More than just a massager, this little device delivers microcurrent technology, said to help tone and tighten your face muscles while also reducing the appearance of fine lines and wrinkles. Used after applying a special ‘activator’ gel with a decent amount of slip, you glide it over the face and it delivers a low-grade electrical current to ‘train’ your facial muscles to appear more lifted, tightened, and firm.
Given how faast technology moves, it’s surprising how few serious contenders there are competing for the crown well and truly held by NuFace and its Trinity and mini devices for a number of years now, but at this stage it’s one of the only popular devices of its type.
To see any kind of results, the brand recommends you use it for 5 minutes a day for at least five days a week for 60 days, and then to maintain those results, you’ll need to continue using it two to three times a week.
Ice globes or wands
They used to be more commonly found in skin clinics where they were used in facials, but as more people embrace at-home treatments and a little ‘me-time’, ice globes or metal cryo wands (seen above) are becoming a relaxing and useful tool you can use on yourself.
Based on the principles of cryotherapy, or the benefits of cold temperature for skin, ice globes are said to boost your complexion in a number of ways.
This includes, but is not limited to de-puffing, cooling, refining, adding radiance and soothing red or reactive skin. The movement across your face helps improves circulation to oxygenate skin and helps with lymphatic drainage.

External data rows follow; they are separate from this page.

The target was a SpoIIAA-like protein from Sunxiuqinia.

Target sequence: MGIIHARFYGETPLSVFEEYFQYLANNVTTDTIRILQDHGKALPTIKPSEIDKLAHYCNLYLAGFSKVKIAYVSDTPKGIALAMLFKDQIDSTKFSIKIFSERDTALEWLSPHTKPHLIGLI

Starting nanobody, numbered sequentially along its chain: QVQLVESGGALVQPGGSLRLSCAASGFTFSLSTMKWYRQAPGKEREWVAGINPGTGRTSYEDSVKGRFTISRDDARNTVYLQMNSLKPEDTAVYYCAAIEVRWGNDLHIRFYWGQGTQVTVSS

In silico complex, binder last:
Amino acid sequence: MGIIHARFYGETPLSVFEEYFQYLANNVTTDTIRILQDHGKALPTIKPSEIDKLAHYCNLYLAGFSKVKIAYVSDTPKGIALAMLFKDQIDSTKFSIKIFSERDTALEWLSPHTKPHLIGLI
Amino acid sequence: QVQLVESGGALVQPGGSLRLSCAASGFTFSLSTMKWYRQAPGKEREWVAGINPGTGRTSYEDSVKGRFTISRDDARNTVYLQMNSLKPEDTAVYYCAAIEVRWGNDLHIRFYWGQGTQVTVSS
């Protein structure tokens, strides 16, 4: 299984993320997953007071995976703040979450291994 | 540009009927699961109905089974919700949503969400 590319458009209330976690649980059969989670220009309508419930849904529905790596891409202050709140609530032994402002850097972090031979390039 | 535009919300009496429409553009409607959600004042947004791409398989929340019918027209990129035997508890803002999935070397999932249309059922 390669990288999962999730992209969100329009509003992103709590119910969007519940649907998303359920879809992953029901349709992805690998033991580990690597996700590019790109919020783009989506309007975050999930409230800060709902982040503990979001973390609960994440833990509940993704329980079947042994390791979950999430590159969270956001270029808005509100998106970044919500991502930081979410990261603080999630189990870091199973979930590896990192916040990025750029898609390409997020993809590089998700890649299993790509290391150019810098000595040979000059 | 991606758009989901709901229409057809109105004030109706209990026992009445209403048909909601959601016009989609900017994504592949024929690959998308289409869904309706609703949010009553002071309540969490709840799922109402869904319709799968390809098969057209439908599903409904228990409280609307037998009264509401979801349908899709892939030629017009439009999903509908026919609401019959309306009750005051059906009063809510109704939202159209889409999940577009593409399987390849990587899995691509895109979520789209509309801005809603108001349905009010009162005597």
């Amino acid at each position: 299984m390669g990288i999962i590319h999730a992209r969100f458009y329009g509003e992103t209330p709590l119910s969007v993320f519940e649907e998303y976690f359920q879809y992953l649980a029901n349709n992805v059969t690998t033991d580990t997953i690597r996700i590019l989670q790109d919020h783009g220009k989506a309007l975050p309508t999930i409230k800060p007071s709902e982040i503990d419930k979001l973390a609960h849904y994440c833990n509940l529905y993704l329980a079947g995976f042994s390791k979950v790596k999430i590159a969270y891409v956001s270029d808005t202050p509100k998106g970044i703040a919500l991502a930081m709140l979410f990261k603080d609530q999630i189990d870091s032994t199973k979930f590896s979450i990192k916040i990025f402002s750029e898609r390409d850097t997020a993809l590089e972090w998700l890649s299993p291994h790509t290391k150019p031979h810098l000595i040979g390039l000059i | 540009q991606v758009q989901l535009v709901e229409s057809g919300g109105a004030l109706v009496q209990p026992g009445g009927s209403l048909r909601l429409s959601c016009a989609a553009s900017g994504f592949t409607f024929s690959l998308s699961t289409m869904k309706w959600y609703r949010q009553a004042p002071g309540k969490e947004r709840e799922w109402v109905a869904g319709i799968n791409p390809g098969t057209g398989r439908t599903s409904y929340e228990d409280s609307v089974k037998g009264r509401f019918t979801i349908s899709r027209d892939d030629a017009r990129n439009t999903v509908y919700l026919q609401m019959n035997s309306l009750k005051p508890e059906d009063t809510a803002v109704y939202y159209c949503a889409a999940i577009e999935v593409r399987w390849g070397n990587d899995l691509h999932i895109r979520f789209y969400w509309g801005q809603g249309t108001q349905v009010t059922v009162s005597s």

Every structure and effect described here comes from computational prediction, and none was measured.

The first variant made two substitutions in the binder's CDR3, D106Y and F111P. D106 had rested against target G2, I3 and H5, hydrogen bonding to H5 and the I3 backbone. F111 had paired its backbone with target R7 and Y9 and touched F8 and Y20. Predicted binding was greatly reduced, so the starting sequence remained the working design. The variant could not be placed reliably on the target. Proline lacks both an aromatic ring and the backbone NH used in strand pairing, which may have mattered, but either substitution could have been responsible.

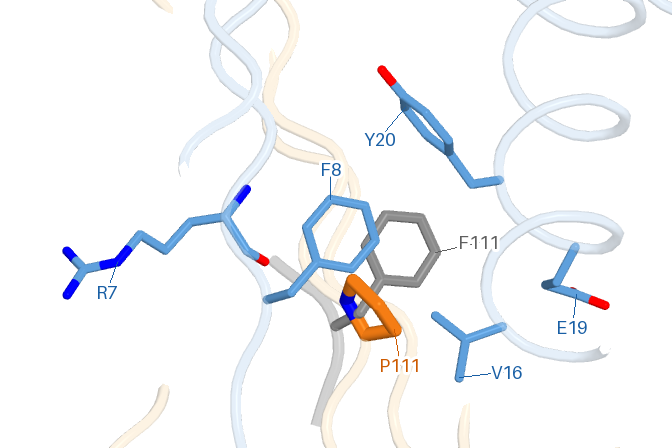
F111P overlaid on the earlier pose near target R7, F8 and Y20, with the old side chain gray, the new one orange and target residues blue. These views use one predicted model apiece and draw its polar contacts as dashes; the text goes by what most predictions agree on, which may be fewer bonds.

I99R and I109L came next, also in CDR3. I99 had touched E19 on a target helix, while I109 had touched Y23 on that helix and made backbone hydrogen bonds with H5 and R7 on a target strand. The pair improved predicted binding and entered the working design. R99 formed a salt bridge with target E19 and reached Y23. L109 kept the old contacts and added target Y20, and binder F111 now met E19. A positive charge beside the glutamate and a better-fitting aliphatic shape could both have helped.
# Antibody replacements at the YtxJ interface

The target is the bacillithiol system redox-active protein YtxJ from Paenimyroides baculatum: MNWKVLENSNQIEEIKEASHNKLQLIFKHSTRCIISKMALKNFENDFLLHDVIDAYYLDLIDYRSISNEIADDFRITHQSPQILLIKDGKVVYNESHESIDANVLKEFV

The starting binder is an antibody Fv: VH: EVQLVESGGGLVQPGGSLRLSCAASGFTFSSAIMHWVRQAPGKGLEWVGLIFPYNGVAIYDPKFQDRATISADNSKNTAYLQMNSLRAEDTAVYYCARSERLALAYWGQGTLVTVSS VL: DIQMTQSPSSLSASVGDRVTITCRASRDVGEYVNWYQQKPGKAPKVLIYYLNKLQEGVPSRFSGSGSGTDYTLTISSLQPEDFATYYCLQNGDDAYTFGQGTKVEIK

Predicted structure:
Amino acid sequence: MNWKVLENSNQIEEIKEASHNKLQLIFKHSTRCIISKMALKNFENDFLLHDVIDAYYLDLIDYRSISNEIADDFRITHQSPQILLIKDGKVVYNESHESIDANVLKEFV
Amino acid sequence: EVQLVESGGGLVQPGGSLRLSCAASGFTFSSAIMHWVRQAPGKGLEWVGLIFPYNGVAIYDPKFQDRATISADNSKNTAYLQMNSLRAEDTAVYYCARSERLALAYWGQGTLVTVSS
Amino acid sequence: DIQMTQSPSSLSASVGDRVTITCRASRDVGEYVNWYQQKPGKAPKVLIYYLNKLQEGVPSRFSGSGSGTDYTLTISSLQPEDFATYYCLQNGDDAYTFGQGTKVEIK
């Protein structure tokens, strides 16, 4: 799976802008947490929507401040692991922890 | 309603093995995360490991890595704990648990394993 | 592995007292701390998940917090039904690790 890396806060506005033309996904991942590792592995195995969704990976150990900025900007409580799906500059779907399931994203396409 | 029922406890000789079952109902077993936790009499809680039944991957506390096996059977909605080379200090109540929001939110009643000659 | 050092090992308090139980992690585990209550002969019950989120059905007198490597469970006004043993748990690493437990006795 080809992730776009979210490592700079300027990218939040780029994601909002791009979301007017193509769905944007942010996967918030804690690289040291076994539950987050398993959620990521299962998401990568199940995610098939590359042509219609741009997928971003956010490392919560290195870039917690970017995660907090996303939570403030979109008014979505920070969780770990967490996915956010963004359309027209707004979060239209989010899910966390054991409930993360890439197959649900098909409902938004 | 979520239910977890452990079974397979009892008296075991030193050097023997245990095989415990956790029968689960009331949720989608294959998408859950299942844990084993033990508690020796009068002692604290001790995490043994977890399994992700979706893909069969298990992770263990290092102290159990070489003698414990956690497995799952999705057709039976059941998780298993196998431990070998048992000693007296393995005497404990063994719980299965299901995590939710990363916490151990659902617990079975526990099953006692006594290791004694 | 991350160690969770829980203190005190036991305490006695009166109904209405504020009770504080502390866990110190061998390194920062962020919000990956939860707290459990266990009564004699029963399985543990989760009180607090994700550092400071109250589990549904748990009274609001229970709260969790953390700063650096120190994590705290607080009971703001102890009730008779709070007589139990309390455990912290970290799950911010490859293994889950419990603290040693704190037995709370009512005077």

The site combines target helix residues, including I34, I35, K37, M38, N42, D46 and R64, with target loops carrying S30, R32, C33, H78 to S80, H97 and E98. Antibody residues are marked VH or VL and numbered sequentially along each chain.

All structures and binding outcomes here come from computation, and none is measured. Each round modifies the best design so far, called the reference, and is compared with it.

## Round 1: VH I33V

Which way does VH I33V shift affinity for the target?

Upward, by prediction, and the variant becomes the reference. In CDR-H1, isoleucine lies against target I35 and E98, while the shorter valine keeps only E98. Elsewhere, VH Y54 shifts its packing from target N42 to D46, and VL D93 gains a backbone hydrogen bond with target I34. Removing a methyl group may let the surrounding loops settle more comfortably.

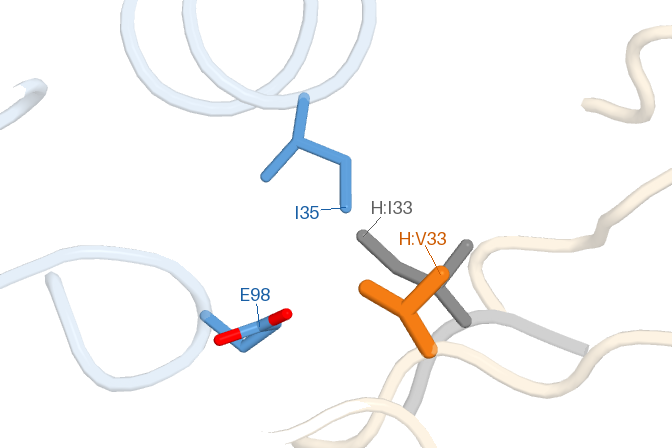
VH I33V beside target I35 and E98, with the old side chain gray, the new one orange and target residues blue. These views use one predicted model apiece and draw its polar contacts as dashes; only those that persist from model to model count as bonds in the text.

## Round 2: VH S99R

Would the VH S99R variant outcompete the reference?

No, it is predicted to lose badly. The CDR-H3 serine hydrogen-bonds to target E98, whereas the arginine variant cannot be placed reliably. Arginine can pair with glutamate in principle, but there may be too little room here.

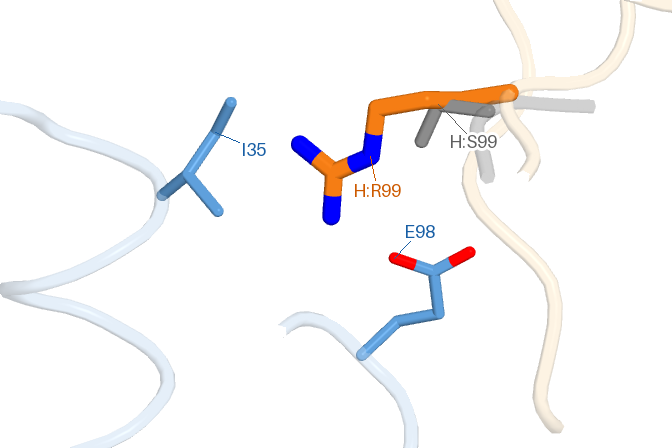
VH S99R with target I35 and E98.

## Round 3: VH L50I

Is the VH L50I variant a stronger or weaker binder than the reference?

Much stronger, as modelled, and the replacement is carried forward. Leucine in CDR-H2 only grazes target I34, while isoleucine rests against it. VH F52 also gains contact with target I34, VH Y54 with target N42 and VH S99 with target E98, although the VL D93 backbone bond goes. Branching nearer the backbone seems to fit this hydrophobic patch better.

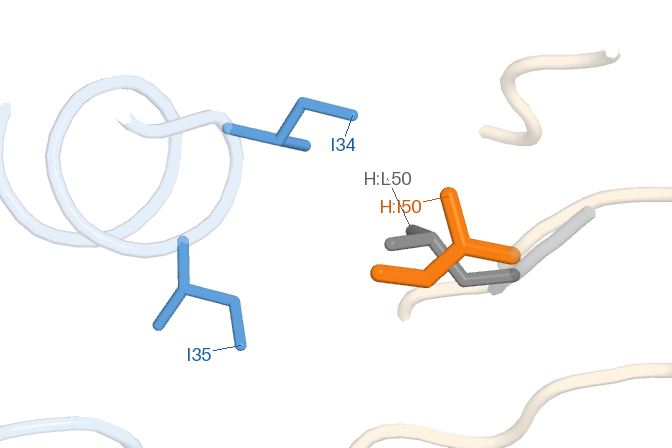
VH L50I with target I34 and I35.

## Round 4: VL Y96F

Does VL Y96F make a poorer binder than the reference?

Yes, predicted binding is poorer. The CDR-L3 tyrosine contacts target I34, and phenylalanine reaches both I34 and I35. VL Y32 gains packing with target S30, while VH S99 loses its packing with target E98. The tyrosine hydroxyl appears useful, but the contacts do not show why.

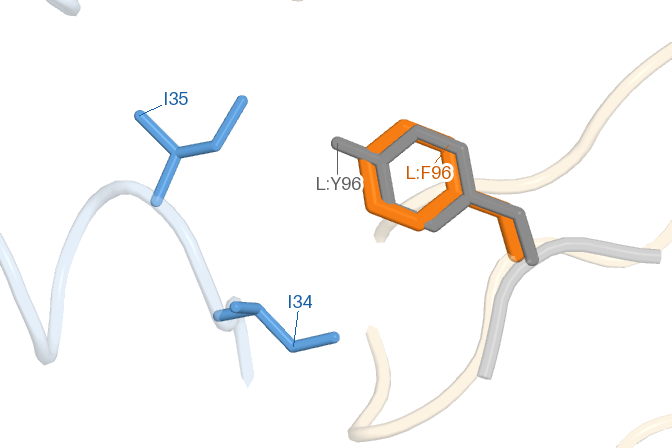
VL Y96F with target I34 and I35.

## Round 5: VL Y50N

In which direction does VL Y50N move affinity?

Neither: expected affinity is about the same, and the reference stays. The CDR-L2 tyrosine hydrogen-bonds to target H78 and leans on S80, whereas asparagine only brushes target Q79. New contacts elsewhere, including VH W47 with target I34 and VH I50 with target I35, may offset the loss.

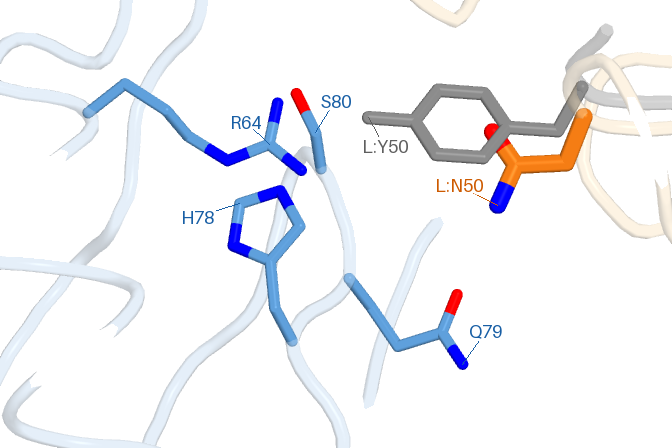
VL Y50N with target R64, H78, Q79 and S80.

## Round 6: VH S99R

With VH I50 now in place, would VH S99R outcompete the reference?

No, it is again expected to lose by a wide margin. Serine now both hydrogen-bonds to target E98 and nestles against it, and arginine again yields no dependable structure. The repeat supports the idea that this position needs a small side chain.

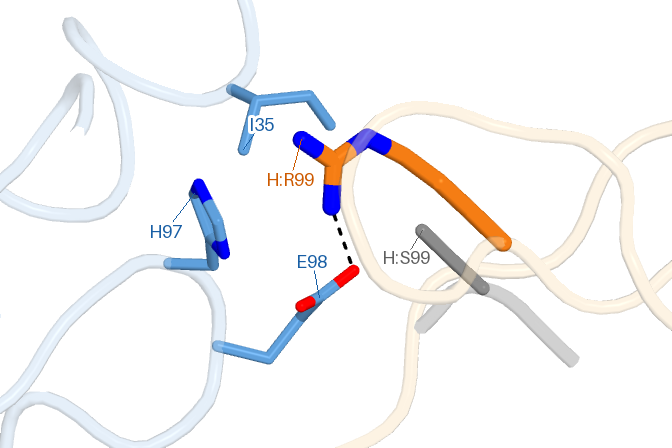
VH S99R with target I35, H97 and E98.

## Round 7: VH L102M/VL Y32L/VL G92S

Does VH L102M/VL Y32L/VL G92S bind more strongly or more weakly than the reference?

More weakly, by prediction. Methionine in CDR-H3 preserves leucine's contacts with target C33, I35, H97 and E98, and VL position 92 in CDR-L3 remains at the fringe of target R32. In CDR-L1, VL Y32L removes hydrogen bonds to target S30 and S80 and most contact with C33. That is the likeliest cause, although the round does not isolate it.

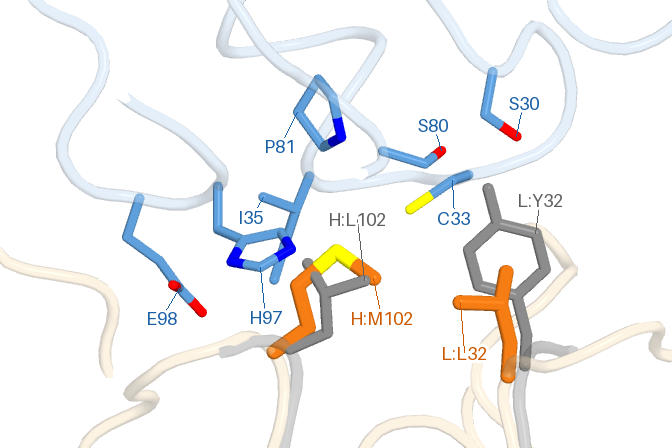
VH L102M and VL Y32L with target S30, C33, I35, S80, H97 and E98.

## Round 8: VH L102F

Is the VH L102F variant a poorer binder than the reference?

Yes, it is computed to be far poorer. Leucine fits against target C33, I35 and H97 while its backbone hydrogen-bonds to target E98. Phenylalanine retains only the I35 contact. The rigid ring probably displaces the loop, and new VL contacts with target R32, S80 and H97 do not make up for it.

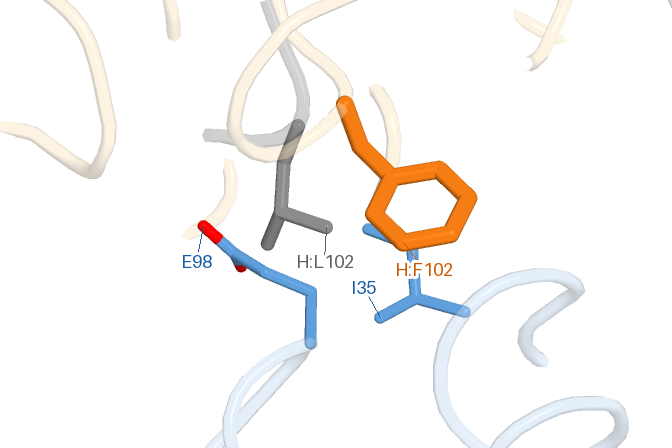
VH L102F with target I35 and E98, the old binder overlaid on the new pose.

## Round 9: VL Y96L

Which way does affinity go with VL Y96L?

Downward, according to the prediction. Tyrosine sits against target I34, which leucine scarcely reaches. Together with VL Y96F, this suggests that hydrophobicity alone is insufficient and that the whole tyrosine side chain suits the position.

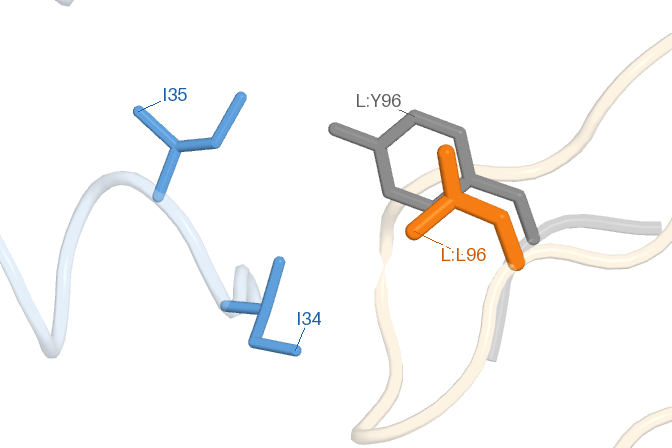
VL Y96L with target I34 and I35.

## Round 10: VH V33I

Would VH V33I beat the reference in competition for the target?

The glass globes are filled with anti-freeze, and are designed to be placed in the fridge or a bowl of ice for approximately 10 minutes before use. Metal versions work in a similar manner
Then, smooth your favourite cream or serum onto clean, dry skin and gently massage the face and neck starting on the jaw line and working upwards and outwards in circular motions.
The robot-like masks might look intimidating but there’s evidence to suggest they can help rejuvenate your skin. Not just any old red light works however, it’s the frequency of light that matters. This is what’s able to penetrate through your skin and encourage regeneration on a cellular level.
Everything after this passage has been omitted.